◆ **ASSIGNED TASK**: Without the pictures, give every record again exactly.

=== PROVIDED INFORMATION ===

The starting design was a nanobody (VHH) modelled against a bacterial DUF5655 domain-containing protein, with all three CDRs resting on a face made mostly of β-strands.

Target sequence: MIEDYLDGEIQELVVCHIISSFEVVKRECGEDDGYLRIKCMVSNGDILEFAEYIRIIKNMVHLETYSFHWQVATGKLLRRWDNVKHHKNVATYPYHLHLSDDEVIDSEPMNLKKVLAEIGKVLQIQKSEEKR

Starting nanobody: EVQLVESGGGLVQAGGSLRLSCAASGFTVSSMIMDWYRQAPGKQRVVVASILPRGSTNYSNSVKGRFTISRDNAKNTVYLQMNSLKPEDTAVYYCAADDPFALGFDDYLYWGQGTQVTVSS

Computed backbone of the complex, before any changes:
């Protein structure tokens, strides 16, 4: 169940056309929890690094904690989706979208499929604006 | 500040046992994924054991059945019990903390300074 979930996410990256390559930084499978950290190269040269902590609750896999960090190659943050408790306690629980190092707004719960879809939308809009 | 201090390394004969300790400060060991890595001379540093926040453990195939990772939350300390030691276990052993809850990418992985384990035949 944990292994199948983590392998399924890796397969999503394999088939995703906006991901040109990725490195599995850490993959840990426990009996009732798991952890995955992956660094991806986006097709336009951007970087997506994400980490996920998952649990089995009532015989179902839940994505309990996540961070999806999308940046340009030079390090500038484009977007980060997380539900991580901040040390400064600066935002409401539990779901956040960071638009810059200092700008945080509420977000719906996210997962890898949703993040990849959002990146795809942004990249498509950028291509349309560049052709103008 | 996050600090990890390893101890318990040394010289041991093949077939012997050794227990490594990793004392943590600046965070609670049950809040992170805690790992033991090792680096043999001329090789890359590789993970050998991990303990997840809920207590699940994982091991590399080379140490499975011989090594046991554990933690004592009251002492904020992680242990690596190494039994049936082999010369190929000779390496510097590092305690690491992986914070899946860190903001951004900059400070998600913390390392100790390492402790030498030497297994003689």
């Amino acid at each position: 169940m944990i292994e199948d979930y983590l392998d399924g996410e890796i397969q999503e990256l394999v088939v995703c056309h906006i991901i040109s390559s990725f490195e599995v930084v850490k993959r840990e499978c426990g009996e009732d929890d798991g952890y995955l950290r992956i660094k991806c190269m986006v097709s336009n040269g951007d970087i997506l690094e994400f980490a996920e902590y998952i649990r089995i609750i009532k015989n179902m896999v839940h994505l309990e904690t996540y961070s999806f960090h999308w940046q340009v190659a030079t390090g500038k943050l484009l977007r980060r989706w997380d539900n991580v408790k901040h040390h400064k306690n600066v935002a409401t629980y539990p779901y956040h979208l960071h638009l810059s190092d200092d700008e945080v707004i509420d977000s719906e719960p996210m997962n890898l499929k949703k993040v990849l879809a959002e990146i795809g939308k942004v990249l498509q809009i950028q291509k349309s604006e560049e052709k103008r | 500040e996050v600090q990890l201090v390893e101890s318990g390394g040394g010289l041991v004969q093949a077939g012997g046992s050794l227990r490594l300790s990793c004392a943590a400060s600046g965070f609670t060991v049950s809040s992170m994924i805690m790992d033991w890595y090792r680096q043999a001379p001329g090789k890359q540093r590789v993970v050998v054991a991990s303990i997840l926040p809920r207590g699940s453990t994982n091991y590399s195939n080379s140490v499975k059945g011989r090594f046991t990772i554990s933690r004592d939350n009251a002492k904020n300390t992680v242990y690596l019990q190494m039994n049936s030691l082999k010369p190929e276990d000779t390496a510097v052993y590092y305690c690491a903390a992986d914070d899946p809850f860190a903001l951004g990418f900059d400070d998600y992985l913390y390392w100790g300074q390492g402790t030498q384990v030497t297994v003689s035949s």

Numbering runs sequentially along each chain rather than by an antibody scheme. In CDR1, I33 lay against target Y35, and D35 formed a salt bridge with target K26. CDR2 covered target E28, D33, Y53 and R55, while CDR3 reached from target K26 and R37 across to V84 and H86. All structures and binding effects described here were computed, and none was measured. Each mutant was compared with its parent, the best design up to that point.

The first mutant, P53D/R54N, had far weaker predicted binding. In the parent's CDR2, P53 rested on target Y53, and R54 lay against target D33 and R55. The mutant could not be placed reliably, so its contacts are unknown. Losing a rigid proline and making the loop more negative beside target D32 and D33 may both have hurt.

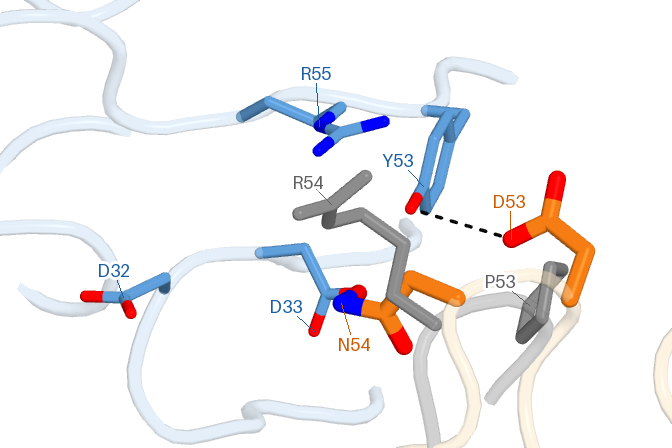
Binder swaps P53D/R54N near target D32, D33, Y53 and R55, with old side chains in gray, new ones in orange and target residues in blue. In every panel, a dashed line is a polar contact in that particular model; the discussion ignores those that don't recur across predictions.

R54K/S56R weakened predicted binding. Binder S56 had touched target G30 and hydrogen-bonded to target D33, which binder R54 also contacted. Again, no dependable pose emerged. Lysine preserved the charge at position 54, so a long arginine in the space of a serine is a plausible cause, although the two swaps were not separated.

===

◆ **SOLUTION**:
The starting design was a nanobody (VHH) modelled against a bacterial DUF5655 domain-containing protein, with all three CDRs resting on a face made mostly of β-strands.

Target sequence: MIEDYLDGEIQELVVCHIISSFEVVKRECGEDDGYLRIKCMVSNGDILEFAEYIRIIKNMVHLETYSFHWQVATGKLLRRWDNVKHHKNVATYPYHLHLSDDEVIDSEPMNLKKVLAEIGKVLQIQKSEEKR

Starting nanobody: EVQLVESGGGLVQAGGSLRLSCAASGFTVSSMIMDWYRQAPGKQRVVVASILPRGSTNYSNSVKGRFTISRDNAKNTVYLQMNSLKPEDTAVYYCAADDPFALGFDDYLYWGQGTQVTVSS

Computed backbone of the complex, before any changes:
């Protein structure tokens, strides 16, 4: 169940056309929890690094904690989706979208499929604006 | 500040046992994924054991059945019990903390300074 979930996410990256390559930084499978950290190269040269902590609750896999960090190659943050408790306690629980190092707004719960879809939308809009 | 201090390394004969300790400060060991890595001379540093926040453990195939990772939350300390030691276990052993809850990418992985384990035949 944990292994199948983590392998399924890796397969999503394999088939995703906006991901040109990725490195599995850490993959840990426990009996009732798991952890995955992956660094991806986006097709336009951007970087997506994400980490996920998952649990089995009532015989179902839940994505309990996540961070999806999308940046340009030079390090500038484009977007980060997380539900991580901040040390400064600066935002409401539990779901956040960071638009810059200092700008945080509420977000719906996210997962890898949703993040990849959002990146795809942004990249498509950028291509349309560049052709103008 | 996050600090990890390893101890318990040394010289041991093949077939012997050794227990490594990793004392943590600046965070609670049950809040992170805690790992033991090792680096043999001329090789890359590789993970050998991990303990997840809920207590699940994982091991590399080379140490499975011989090594046991554990933690004592009251002492904020992680242990690596190494039994049936082999010369190929000779390496510097590092305690690491992986914070899946860190903001951004900059400070998600913390390392100790390492402790030498030497297994003689």
């Amino acid at each position: 169940m944990i292994e199948d979930y983590l392998d399924g996410e890796i397969q999503e990256l394999v088939v995703c056309h906006i991901i040109s390559s990725f490195e599995v930084v850490k993959r840990e499978c426990g009996e009732d929890d798991g952890y995955l950290r992956i660094k991806c190269m986006v097709s336009n040269g951007d970087i997506l690094e994400f980490a996920e902590y998952i649990r089995i609750i009532k015989n179902m896999v839940h994505l309990e904690t996540y961070s999806f960090h999308w940046q340009v190659a030079t390090g500038k943050l484009l977007r980060r989706w997380d539900n991580v408790k901040h040390h400064k306690n600066v935002a409401t629980y539990p779901y956040h979208l960071h638009l810059s190092d200092d700008e945080v707004i509420d977000s719906e719960p996210m997962n890898l499929k949703k993040v990849l879809a959002e990146i795809g939308k942004v990249l498509q809009i950028q291509k349309s604006e560049e052709k103008r | 500040e996050v600090q990890l201090v390893e101890s318990g390394g040394g010289l041991v004969q093949a077939g012997g046992s050794l227990r490594l300790s990793c004392a943590a400060s600046g965070f609670t060991v049950s809040s992170m994924i805690m790992d033991w890595y090792r680096q043999a001379p001329g090789k890359q540093r590789v993970v050998v054991a991990s303990i997840l926040p809920r207590g699940s453990t994982n091991y590399s195939n080379s140490v499975k059945g011989r090594f046991t990772i554990s933690r004592d939350n009251a002492k904020n300390t992680v242990y690596l019990q190494m039994n049936s030691l082999k010369p190929e276990d000779t390496a510097v052993y590092y305690c690491a903390a992986d914070d899946p809850f860190a903001l951004g990418f900059d400070d998600y992985l913390y390392w100790g300074q390492g402790t030498q384990v030497t297994v003689s035949s």

Numbering runs sequentially along each chain rather than by an antibody scheme. In CDR1, I33 lay against target Y35, and D35 formed a salt bridge with target K26. CDR2 covered target E28, D33, Y53 and R55, while CDR3 reached from target K26 and R37 across to V84 and H86. All structures and binding effects described here were computed, and none was measured. Each mutant was compared with its parent, the best design up to that point.

The first mutant, P53D/R54N, had far weaker predicted binding. In the parent's CDR2, P53 rested on target Y53, and R54 lay against target D33 and R55. The mutant could not be placed reliably, so its contacts are unknown. Losing a rigid proline and making the loop more negative beside target D32 and D33 may both have hurt.

Binder swaps P53D/R54N near target D32, D33, Y53 and R55, with old side chains in gray, new ones in orange and target residues in blue. In every panel, a dashed line is a polar contact in that particular model; the discussion ignores those that don't recur across predictions.

R54K/S56R weakened predicted binding. Binder S56 had touched target G30 and hydrogen-bonded to target D33, which binder R54 also contacted. Again, no dependable pose emerged. Lysine preserved the charge at position 54, so a long arginine in the space of a serine is a plausible cause, although the two swaps were not separated.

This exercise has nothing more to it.